Dans ce dossier, glisse l’avocat, "on était tellement convaincus que l’auteur des faits, c’était Monsieur Pruneta, qu’on a peut-être été un peu vite en besogne". Il note, notamment, que les techniciens d’investigations n’ont pas identifié, en premier lieu, un impact de balle dans la porte.

Plus encore, il rappelle les propos de Christophe Pruneta, qui rapporte que le soir des faits, il était venu pour arroser sa plantation de cannabis en compagnie d’une connaissance, conditions qui peuvent interroger quant à la préméditation réelle d’un tel crime.

Dans un tel procès, indique-t-il aux jurés, "juger, c'est aussi douter", et douter d'un coupable peut-être trop facilement désigné. Dans ces conditions, Me Frédéric Monneret demande l'acquittement de son client.

Le verdict attendu en fin de journée

Pour rappel, Christophe Pruneta, 45 ans, est accusé d’avoir tué par balle Lucien Ansidei, un conseiller municipal de Cagnano, le soir du 3 février 2017.

L’accusé, qui avait été condamné en 2011 à une peine de 10 ans de prison au centre pénitentiaire de Borgo, était en cavale depuis mai 2016, après avoir profité d’une hospitalisation dans l’établissement psychiatrique de San Ornello pour s’évader.

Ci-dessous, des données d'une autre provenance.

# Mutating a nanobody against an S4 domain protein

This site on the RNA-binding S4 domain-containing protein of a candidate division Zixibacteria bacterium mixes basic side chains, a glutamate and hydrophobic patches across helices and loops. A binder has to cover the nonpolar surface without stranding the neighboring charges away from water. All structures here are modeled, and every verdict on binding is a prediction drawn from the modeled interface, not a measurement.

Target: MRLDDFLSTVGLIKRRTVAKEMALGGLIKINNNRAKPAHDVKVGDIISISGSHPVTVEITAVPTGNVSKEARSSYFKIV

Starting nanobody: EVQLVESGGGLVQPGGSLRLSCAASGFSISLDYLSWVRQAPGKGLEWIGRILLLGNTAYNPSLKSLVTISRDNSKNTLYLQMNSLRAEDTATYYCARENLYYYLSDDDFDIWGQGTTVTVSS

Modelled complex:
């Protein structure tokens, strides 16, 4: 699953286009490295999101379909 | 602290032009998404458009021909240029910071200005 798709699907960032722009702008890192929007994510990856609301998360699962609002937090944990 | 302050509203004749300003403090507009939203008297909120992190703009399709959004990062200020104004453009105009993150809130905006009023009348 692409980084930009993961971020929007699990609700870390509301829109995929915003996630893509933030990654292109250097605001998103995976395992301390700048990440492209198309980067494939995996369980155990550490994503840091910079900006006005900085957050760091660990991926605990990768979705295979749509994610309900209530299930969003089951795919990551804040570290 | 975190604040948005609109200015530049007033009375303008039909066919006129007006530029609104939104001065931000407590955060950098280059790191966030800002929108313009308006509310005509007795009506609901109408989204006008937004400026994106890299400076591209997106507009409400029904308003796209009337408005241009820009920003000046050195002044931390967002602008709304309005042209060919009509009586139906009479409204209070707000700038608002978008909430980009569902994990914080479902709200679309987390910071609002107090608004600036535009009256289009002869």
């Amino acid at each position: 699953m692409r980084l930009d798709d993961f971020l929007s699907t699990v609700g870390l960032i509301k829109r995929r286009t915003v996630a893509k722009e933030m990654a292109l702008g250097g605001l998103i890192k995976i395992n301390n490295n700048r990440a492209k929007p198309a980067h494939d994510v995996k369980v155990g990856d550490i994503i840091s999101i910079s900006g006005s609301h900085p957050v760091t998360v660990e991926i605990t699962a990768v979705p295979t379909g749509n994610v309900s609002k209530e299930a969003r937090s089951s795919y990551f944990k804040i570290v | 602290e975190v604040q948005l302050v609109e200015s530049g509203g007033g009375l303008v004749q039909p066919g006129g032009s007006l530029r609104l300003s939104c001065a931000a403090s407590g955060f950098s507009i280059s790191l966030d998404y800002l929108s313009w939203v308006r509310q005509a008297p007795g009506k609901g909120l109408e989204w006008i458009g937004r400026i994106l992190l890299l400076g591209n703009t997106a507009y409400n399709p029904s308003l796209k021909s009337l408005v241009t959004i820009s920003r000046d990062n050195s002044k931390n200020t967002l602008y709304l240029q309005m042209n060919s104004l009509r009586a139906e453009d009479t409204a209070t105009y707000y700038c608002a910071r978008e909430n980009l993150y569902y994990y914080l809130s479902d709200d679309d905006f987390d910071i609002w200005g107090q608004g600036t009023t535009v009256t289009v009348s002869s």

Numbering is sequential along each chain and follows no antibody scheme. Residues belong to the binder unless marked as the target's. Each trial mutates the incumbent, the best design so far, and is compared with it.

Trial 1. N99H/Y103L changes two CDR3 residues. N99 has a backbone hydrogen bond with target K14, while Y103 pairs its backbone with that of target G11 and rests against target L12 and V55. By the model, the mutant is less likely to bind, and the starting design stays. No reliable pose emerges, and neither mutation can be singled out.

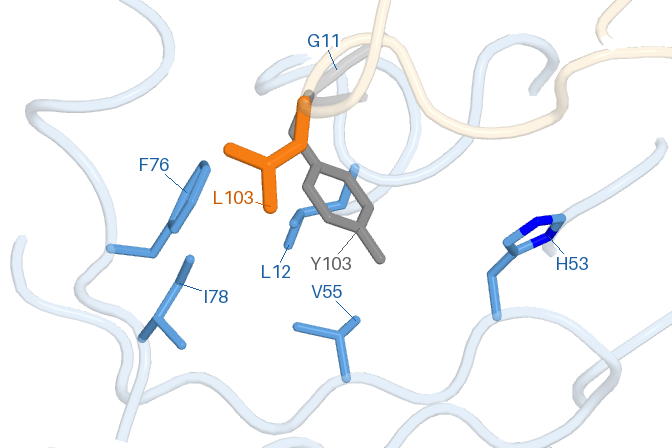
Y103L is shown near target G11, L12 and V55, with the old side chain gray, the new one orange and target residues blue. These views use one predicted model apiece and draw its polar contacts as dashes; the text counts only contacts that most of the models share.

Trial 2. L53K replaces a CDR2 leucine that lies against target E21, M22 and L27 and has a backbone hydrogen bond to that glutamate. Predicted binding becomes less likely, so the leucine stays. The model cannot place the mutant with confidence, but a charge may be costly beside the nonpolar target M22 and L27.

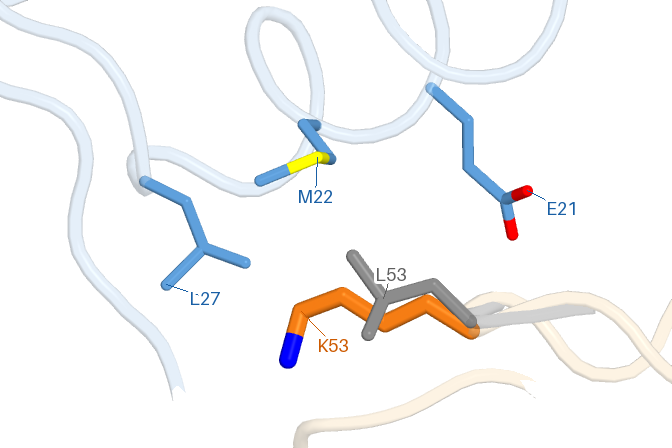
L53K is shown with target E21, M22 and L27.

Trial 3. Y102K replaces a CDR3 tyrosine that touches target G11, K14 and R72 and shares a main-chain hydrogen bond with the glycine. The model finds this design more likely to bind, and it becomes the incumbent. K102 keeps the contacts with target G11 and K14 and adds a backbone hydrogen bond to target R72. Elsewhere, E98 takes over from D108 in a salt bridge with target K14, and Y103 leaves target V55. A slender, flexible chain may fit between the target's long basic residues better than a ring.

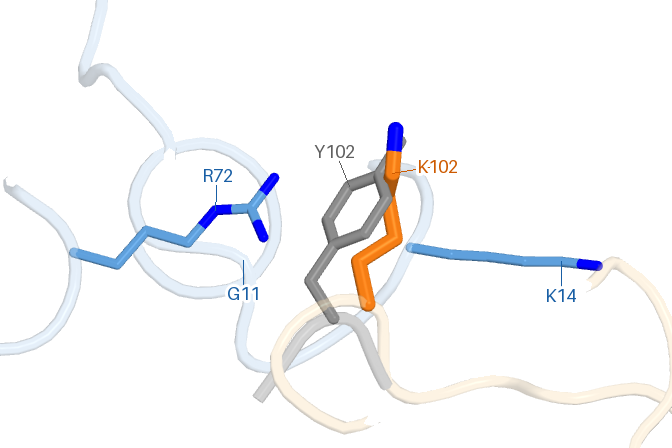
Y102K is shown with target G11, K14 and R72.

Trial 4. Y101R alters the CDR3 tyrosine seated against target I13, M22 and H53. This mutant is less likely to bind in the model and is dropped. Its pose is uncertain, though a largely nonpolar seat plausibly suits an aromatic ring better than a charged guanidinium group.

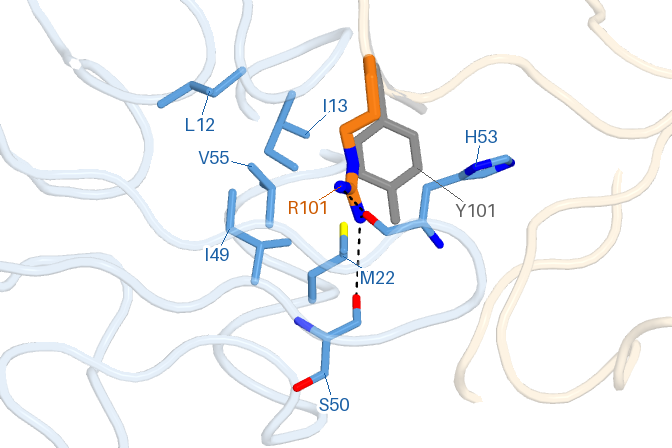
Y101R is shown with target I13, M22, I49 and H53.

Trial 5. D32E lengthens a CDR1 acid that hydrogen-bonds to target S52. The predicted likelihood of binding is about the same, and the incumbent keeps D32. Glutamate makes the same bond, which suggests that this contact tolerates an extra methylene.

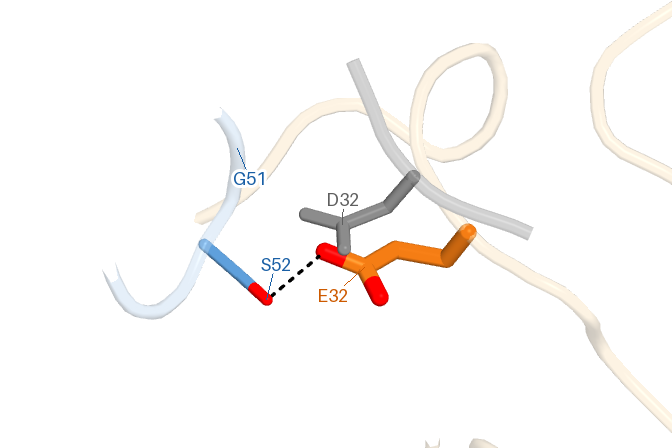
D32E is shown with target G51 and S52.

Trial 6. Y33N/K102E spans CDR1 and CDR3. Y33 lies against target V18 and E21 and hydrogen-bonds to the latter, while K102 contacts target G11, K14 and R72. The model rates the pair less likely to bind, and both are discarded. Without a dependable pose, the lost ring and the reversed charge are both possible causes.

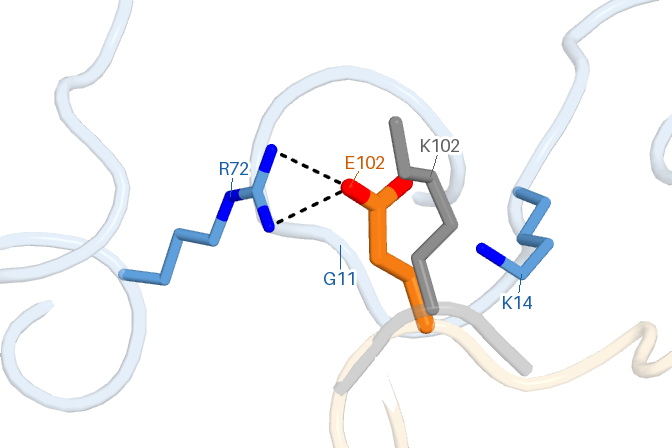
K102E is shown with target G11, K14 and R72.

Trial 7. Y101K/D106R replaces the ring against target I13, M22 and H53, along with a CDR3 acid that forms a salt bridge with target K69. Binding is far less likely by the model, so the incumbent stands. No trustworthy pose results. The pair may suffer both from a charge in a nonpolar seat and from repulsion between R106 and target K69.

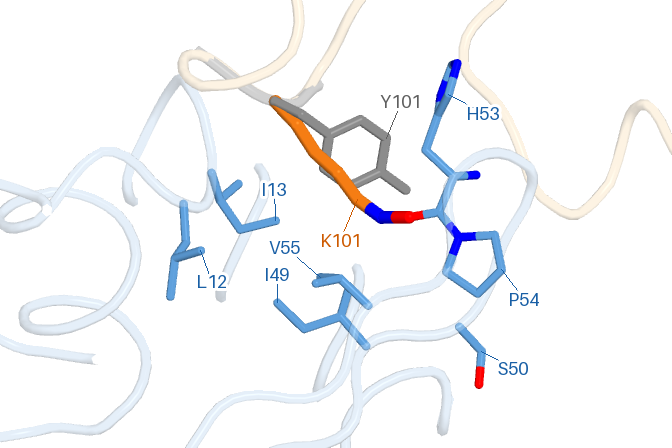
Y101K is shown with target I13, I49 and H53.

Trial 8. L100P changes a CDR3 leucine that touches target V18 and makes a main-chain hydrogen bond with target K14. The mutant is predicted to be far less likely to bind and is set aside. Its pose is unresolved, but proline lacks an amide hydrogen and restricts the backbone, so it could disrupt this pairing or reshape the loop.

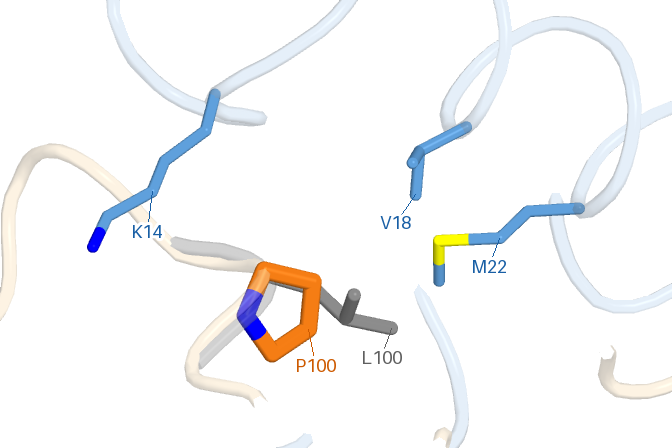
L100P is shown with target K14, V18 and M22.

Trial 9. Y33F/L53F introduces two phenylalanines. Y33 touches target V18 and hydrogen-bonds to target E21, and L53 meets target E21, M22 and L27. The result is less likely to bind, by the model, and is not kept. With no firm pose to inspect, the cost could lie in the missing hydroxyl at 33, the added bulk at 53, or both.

En février 2017, il occupait – ou avait récemment occupé – un logement se trouvant au-dessus de celui de la victime, qui l’avait auparavant également hébergé.

Christophe Pruneta nie, depuis le début des investigations et depuis le début du procès, fermement les faits. Il désigne un troisième homme, Luigi Bestetti, comme le véritable tireur. Une version de la nuit du drame qu’il a régulièrement révisé, face aux enquêteurs comme face à la cour, et jugée, hier, "ni crédible, ni possible", par les avocates des parties civiles, comme par l'avocat général aujourd'hui.

Le verdict est attendu en fin de journée, ce jeudi 30 novembre.